[Opening Exercise material section]

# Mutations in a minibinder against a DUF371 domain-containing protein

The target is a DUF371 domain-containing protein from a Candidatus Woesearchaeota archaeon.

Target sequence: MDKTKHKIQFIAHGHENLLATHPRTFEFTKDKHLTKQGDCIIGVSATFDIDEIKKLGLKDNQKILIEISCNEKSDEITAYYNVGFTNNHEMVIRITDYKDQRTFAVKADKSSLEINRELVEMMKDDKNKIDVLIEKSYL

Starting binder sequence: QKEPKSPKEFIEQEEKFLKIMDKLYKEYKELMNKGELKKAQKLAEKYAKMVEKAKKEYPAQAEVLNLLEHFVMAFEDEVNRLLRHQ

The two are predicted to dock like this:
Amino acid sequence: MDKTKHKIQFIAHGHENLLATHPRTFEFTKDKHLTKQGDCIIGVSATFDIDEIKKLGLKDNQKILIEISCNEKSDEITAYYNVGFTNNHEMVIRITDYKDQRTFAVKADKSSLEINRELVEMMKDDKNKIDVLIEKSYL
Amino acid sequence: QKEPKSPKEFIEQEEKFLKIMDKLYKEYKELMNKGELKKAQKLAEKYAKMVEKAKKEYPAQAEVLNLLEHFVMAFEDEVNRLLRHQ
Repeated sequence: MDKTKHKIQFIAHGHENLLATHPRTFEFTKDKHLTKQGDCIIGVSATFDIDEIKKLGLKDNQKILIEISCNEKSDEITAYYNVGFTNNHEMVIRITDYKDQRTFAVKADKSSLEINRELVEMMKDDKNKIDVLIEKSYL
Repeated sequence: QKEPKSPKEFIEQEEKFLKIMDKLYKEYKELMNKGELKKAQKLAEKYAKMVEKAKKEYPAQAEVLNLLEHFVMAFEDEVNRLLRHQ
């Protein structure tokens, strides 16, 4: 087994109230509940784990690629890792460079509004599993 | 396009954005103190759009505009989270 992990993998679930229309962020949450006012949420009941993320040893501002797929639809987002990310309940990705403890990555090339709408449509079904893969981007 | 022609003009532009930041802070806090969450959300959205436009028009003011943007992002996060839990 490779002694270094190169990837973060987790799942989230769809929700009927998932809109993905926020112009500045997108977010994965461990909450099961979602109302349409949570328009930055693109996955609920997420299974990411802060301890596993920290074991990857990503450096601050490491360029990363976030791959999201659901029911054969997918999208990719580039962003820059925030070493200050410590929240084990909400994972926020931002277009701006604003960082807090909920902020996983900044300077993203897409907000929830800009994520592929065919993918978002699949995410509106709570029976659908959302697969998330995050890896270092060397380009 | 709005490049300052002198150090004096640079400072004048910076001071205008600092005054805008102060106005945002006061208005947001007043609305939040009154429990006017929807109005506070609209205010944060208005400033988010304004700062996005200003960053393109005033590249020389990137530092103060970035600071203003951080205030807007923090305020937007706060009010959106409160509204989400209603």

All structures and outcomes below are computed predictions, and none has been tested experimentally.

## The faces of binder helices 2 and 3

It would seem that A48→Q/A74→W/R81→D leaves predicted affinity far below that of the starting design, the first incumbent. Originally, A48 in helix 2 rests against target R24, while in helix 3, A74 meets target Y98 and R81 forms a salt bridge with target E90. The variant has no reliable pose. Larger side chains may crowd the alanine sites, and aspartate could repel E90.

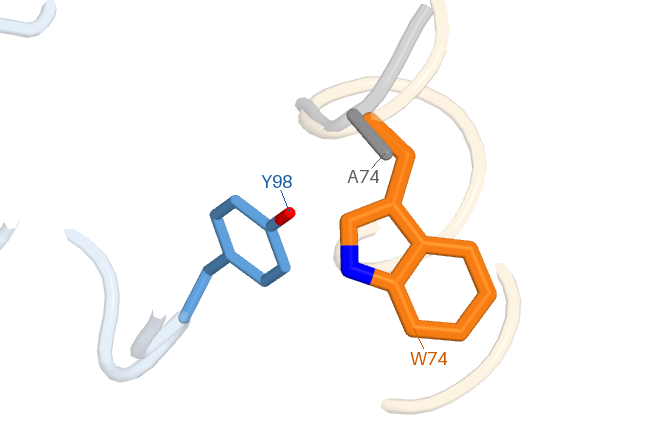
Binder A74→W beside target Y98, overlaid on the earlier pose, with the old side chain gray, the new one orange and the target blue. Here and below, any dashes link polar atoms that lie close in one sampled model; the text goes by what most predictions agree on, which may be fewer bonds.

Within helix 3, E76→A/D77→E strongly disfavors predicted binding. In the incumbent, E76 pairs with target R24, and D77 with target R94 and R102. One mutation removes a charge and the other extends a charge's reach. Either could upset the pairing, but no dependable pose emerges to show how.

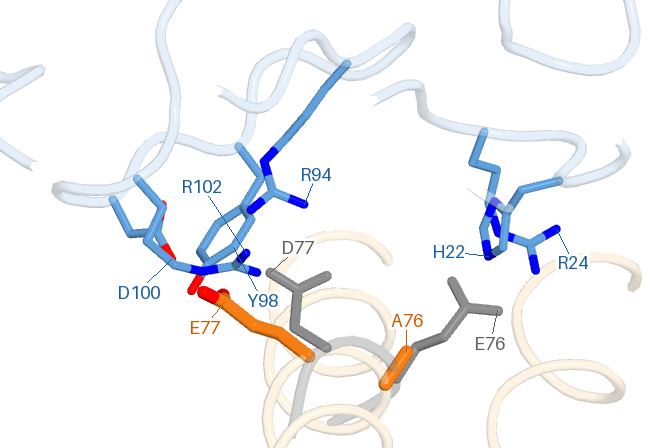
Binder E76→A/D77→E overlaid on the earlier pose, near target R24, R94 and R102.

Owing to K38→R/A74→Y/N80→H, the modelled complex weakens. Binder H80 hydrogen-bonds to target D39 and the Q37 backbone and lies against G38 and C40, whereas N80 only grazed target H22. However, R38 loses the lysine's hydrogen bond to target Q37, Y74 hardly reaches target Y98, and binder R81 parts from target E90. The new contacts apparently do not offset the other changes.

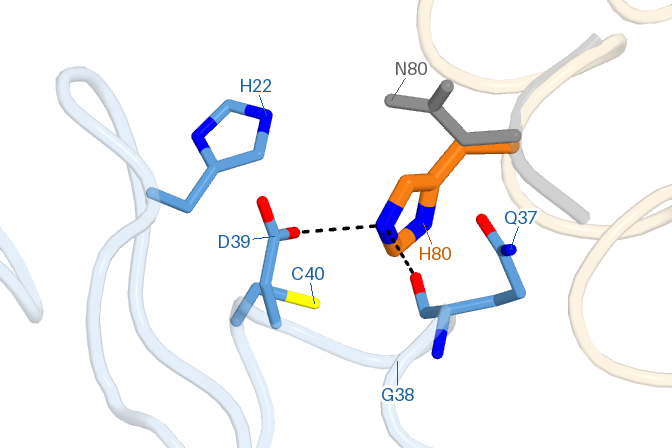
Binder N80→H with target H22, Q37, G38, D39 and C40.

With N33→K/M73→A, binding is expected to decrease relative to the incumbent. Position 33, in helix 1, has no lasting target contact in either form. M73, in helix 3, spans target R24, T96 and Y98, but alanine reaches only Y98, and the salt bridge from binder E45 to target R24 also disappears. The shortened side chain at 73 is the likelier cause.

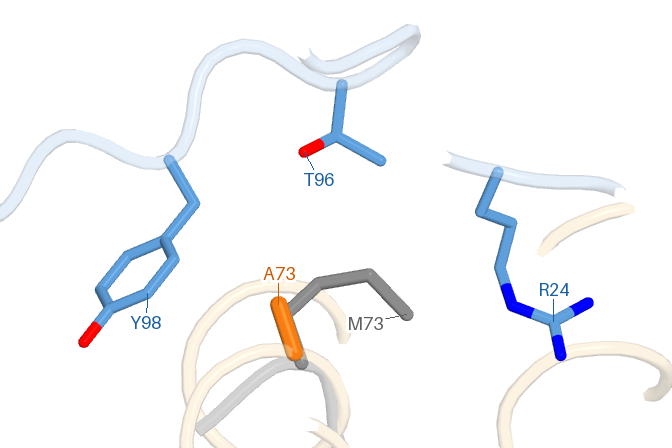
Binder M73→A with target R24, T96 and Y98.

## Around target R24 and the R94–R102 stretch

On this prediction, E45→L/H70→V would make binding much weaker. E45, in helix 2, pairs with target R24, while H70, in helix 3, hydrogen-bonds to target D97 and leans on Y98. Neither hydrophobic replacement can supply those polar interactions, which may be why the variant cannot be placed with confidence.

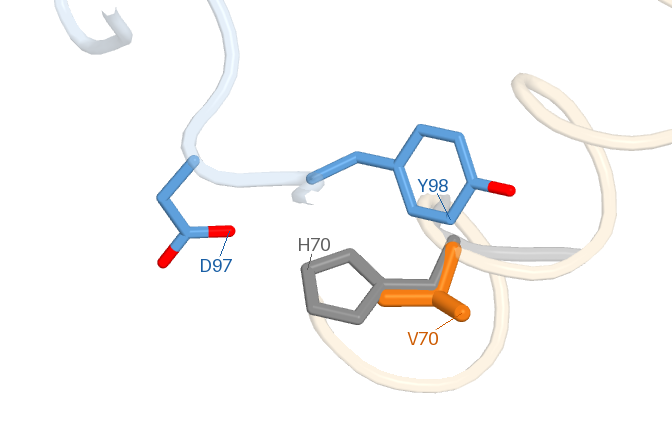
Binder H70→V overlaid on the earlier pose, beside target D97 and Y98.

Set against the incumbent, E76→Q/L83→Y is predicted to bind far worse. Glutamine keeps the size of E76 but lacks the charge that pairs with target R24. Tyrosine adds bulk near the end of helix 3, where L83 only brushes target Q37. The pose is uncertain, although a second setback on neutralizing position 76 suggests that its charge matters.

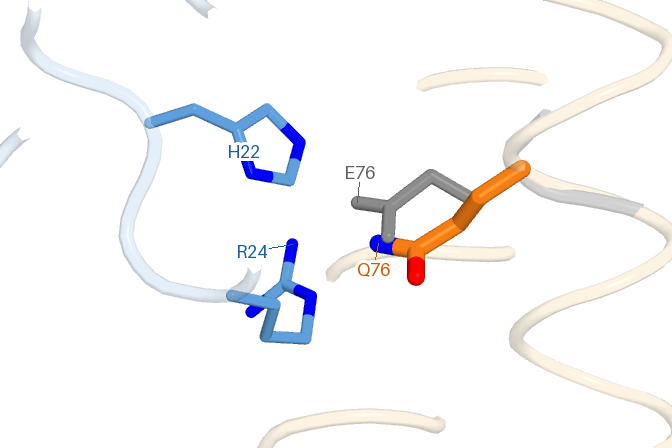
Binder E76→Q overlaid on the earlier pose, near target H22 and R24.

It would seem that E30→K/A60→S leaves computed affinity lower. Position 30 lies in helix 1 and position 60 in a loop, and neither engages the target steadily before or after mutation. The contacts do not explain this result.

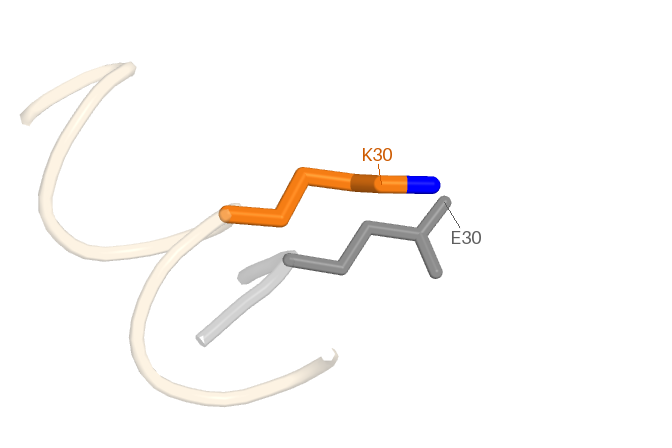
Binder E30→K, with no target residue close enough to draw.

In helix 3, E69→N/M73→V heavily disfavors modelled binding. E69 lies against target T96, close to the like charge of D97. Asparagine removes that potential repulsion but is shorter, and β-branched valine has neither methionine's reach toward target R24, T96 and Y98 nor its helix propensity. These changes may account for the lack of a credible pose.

[Closing Exercise material section]

Required work: The answer consists of every line above in which the word "domain" occurs.

Exercise answer:
# Mutations in a minibinder against a DUF371 domain-containing protein
The target is a DUF371 domain-containing protein from a Candidatus Woesearchaeota archaeon.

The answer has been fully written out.